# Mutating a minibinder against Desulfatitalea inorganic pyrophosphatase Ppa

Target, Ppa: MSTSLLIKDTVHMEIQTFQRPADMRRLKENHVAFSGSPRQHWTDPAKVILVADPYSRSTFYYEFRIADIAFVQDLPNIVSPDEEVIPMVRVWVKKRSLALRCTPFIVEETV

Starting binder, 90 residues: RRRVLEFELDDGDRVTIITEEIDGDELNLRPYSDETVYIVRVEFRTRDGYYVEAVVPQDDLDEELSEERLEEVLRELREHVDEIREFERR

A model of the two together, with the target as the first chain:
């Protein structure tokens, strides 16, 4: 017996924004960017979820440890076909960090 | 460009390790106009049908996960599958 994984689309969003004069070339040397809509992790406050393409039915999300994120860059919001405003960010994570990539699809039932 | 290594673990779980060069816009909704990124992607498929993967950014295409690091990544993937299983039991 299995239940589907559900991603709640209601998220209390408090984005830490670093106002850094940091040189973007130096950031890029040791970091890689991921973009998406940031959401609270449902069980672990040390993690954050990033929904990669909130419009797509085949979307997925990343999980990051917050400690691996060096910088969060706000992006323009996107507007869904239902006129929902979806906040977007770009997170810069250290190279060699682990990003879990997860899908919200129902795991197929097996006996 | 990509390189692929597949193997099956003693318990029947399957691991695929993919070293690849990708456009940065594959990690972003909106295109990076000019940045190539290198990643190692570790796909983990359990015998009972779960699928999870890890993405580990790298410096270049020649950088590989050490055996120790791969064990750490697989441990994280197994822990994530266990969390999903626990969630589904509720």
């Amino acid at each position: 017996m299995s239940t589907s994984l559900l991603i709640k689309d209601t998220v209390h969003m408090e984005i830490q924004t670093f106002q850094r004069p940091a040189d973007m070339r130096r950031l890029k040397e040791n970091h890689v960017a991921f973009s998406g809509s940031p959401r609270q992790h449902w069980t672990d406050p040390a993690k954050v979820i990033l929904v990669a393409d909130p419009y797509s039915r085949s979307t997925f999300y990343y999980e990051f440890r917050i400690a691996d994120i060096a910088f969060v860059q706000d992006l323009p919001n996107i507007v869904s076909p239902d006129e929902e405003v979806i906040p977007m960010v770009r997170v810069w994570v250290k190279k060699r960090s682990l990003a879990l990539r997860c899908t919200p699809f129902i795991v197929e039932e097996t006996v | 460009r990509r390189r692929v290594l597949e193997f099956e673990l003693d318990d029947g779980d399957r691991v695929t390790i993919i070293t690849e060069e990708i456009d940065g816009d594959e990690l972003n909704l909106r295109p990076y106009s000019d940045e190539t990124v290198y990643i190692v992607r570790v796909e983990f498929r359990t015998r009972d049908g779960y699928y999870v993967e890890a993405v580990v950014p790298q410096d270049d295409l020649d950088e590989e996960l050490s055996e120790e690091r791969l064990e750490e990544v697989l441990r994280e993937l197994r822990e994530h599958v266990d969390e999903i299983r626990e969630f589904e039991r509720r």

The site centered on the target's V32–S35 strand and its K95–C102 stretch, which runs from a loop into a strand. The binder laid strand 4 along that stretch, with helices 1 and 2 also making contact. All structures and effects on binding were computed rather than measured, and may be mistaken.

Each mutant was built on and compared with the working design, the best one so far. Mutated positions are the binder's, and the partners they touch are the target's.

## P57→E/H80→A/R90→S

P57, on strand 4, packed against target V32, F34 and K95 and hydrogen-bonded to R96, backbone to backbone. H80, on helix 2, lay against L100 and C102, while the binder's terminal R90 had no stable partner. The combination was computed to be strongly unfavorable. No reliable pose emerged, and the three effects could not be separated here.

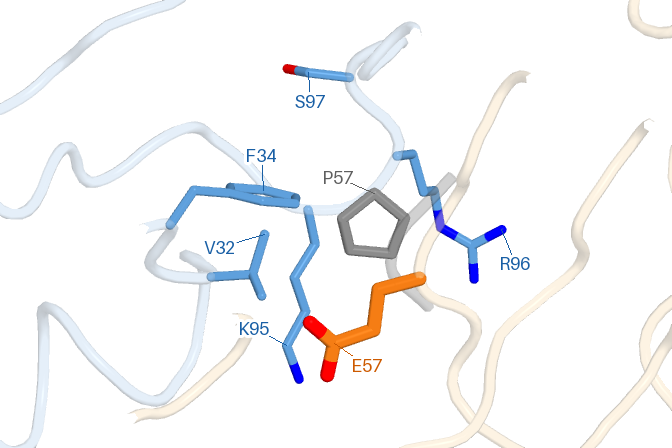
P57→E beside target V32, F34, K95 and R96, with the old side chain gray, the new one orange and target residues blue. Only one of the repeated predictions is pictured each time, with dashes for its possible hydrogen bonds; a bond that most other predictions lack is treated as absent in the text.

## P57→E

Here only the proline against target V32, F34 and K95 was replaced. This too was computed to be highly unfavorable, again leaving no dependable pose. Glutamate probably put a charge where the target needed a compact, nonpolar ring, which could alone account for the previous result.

__Exercise prompt__
Please go through the data above and copy each line containing the word "chain".

__Response area__
A model of the two together, with the target as the first chain:
P57→E beside target V32, F34, K95 and R96, with the old side chain gray, the new one orange and target residues blue. Only one of the repeated predictions is pictured each time, with dashes for its possible hydrogen bonds; a bond that most other predictions lack is treated as absent in the text.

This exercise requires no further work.